Julie’s Diet Weeks 5-8

You can think of Weeks 1-4 of this diet as a kind of primer. If you’re following along at home and haven’t lost enormous amounts of weight yet, don’t panic! The purpose of the first phase is to begin to improve habits (eating regularly, making healthier choices, practising some discipline), and to speed up metabolism. If you’ve been strict with yourself on this, you’ll reap the benefits in Phase 3 of the diet (Weeks 8-12).

If you haven’t been strict with yourself on this, all is not lost. There are still 8 weeks left! I know that there may be a lot of things that you like to eat that aren’t on your list of allowed foods but remember, this is only temporary! Also during the second phase if this plan you get a cheat meal!

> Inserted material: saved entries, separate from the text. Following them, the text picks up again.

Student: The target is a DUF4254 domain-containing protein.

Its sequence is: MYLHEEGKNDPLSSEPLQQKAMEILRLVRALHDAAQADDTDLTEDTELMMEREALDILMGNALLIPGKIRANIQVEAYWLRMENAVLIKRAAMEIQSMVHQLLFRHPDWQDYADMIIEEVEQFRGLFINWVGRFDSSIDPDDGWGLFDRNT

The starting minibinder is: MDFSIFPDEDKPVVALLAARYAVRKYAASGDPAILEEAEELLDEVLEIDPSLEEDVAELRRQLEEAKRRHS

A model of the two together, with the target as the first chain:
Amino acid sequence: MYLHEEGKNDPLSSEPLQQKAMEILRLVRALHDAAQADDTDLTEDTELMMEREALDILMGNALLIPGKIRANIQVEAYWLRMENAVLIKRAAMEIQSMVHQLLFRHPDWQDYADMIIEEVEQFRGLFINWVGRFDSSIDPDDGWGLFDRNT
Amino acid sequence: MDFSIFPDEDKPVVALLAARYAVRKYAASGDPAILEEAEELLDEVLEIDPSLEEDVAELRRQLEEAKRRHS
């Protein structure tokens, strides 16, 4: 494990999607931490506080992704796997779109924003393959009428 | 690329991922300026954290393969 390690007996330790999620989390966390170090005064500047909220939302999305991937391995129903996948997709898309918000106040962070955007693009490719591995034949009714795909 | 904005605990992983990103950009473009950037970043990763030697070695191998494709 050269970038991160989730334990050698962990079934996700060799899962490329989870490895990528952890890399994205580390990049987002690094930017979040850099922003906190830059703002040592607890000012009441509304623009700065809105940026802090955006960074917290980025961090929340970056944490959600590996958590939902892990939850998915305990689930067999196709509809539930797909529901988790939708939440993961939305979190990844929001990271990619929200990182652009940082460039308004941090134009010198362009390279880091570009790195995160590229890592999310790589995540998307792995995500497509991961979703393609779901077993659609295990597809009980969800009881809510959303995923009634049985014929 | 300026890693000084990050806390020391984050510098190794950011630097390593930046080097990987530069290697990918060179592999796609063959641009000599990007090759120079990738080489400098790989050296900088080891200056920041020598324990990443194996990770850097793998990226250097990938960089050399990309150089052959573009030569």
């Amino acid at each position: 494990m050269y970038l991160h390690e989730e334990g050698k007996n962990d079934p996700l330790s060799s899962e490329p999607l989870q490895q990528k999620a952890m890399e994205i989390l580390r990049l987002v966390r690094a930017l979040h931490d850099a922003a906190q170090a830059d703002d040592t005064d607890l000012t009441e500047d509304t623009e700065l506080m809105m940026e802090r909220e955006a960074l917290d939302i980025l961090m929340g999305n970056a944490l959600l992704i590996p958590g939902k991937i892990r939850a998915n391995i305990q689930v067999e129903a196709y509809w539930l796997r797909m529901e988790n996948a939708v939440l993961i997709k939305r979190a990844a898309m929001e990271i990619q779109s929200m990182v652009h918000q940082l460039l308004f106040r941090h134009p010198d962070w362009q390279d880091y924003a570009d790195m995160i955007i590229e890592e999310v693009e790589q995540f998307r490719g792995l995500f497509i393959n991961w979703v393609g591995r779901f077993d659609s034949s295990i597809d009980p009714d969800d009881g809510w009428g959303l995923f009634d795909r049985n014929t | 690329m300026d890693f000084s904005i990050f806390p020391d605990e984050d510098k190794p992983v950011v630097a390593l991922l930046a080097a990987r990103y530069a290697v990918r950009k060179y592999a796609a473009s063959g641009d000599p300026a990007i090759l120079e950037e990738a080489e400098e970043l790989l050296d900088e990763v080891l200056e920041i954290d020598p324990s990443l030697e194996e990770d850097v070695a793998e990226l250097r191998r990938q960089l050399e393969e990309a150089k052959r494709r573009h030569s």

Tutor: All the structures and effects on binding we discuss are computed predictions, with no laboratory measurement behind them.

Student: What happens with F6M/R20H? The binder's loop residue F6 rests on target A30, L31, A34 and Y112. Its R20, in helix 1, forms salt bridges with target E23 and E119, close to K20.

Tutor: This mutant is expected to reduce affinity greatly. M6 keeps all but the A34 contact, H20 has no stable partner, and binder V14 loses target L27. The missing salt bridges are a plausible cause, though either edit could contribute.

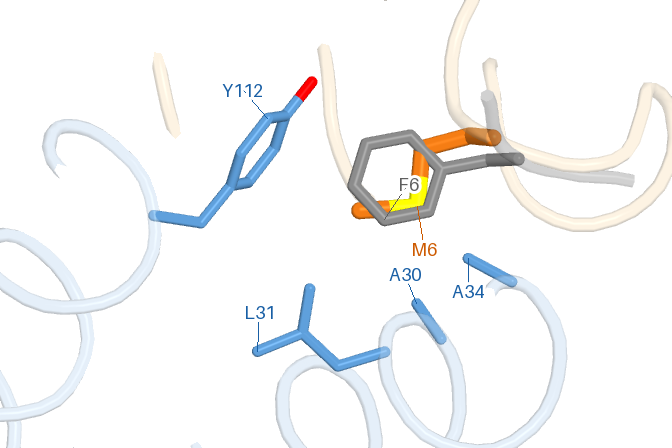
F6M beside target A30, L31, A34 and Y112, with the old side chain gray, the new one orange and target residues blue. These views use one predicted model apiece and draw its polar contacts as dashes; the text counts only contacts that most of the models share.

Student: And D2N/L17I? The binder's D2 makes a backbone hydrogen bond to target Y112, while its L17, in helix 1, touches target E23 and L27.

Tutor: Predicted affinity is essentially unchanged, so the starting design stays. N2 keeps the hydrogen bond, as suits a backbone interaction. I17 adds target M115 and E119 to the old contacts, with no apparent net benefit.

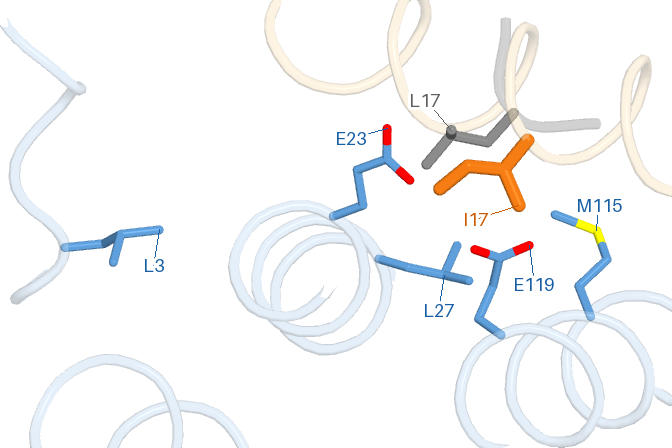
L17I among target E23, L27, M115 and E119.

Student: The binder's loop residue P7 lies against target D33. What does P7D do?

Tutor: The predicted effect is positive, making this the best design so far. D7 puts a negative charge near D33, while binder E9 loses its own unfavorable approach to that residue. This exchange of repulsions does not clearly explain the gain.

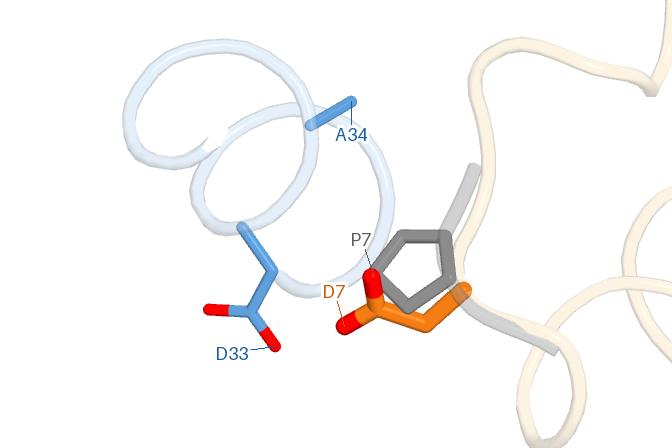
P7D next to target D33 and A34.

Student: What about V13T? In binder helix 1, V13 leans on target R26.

This means that you can eat one meal a week consisting of whatever you want.

Really think about the way that you see indulgences like this. Firstly, they’re indulgences. Like holidays. You don’t go on holiday every day or week (if you do I hate you a little bit), You save up for them. You plan them. And then you go. Holidays are almost always expensive and unproductive, but you don’t feel guilty about them. When your holiday is over you sometimes have to work harder to catch up on whatever work you’ve missed. You accept that as a part of getting to go on holiday.

Think of food in the same way. Think about what you’re going to have. Look forward to it. Most improtantly enjoy it. When it’s over. Re-focus. Plan your next one.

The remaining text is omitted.